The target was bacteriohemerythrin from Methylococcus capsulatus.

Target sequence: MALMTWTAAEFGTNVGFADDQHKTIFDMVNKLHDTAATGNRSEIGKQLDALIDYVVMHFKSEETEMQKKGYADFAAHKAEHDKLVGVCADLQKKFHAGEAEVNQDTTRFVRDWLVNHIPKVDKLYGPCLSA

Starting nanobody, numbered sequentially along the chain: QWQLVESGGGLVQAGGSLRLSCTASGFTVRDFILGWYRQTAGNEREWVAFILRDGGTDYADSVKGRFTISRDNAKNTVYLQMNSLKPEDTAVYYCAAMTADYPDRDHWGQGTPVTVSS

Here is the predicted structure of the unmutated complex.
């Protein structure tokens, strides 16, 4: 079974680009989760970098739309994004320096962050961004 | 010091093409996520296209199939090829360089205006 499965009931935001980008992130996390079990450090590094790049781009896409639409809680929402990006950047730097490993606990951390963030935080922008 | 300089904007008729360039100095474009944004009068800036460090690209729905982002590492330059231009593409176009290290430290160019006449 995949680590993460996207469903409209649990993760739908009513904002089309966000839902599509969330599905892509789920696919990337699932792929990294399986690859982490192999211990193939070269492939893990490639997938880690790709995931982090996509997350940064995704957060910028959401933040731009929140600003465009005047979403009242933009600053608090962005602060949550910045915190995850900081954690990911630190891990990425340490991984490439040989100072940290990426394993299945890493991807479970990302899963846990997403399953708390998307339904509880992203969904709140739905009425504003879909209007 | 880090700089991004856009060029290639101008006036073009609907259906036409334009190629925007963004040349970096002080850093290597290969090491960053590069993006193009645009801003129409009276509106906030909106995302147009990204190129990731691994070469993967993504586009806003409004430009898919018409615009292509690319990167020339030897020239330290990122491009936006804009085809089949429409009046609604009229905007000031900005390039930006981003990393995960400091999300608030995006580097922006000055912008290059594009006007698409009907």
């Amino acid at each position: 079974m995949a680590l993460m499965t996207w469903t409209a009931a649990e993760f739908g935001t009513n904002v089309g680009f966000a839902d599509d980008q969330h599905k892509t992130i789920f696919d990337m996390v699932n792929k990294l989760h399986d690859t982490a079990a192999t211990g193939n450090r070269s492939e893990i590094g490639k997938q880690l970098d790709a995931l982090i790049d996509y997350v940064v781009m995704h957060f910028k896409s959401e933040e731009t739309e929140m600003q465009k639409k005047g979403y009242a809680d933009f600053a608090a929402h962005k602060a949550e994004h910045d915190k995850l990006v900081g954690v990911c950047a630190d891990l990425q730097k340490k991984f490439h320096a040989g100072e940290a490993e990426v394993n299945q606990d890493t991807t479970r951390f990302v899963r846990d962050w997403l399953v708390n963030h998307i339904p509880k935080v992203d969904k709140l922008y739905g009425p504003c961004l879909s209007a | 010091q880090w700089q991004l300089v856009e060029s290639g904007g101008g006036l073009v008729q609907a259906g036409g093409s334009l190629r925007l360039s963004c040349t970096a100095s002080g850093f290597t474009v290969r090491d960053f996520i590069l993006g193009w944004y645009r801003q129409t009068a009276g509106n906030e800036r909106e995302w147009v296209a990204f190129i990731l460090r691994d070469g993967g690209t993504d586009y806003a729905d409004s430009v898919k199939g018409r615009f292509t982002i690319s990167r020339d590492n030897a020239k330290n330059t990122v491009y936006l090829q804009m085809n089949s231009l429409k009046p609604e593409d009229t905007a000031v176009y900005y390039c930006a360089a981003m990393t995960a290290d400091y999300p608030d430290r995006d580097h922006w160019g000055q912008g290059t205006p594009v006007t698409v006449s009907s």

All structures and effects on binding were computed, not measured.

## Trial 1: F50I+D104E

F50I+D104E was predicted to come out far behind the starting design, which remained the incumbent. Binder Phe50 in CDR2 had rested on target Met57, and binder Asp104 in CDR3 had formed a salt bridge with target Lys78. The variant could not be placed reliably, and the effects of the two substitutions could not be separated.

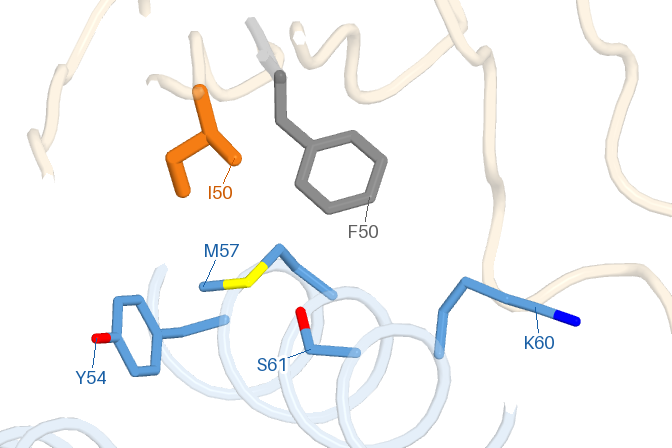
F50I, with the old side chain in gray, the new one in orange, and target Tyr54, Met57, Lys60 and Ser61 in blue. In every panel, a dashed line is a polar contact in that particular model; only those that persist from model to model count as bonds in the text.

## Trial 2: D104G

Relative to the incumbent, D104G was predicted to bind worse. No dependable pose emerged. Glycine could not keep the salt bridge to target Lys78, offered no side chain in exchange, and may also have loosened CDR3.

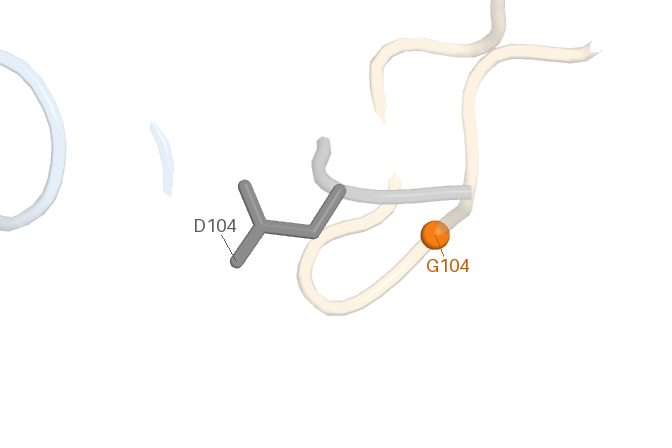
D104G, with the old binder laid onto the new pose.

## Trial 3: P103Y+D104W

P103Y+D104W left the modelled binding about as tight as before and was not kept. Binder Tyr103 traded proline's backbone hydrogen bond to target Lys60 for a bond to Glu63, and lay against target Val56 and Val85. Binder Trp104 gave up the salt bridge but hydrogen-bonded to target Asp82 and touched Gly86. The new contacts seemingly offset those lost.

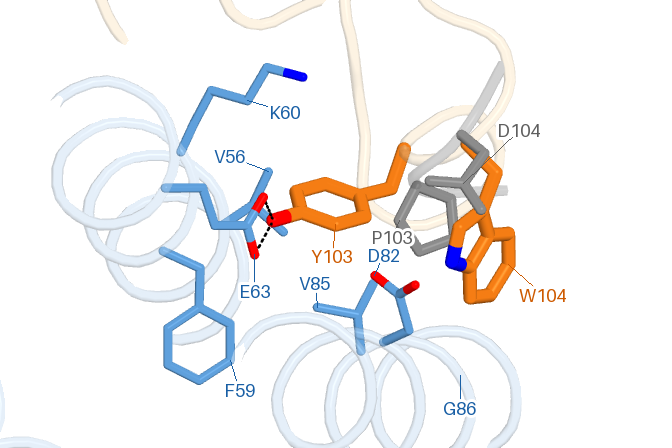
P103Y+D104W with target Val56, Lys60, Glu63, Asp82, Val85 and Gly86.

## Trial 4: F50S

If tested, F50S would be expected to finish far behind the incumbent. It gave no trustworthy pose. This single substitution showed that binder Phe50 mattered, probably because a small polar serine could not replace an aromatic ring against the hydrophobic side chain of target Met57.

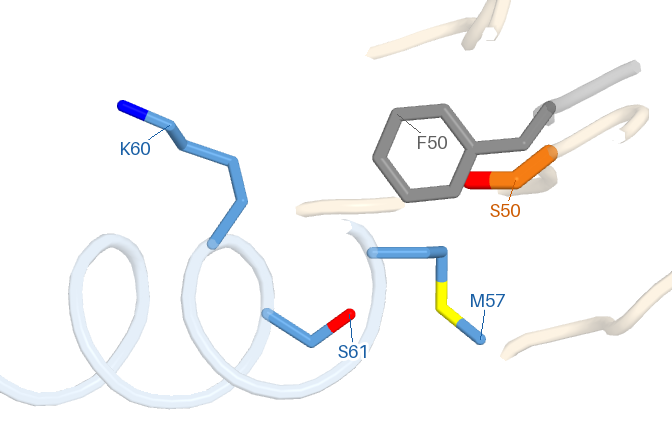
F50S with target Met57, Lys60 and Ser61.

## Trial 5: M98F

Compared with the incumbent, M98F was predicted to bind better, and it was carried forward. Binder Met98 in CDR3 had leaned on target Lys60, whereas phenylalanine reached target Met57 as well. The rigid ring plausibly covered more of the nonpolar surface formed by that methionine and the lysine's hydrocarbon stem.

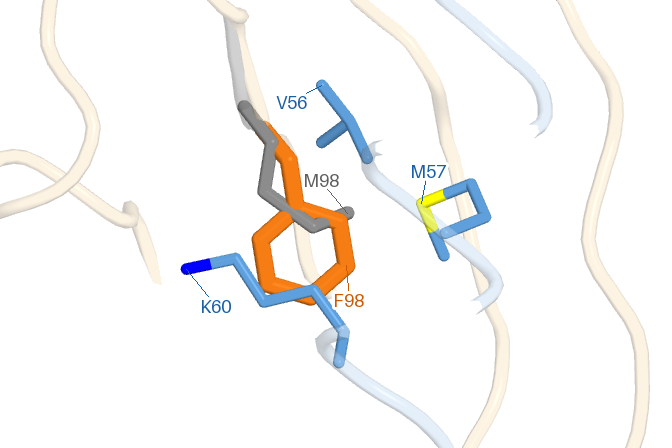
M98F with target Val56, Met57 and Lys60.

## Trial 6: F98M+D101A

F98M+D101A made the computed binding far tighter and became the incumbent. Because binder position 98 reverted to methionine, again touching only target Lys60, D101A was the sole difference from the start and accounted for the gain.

## WORK INSTRUCTION
From the entries above, copy each line holding "computed".

## EXERCISE ANSWER
All structures and effects on binding were computed, not measured.
F98M+D101A made the computed binding far tighter and became the incumbent. Because binder position 98 reverted to methionine, again touching only target Lys60, D101A was the sole difference from the start and accounted for the gain.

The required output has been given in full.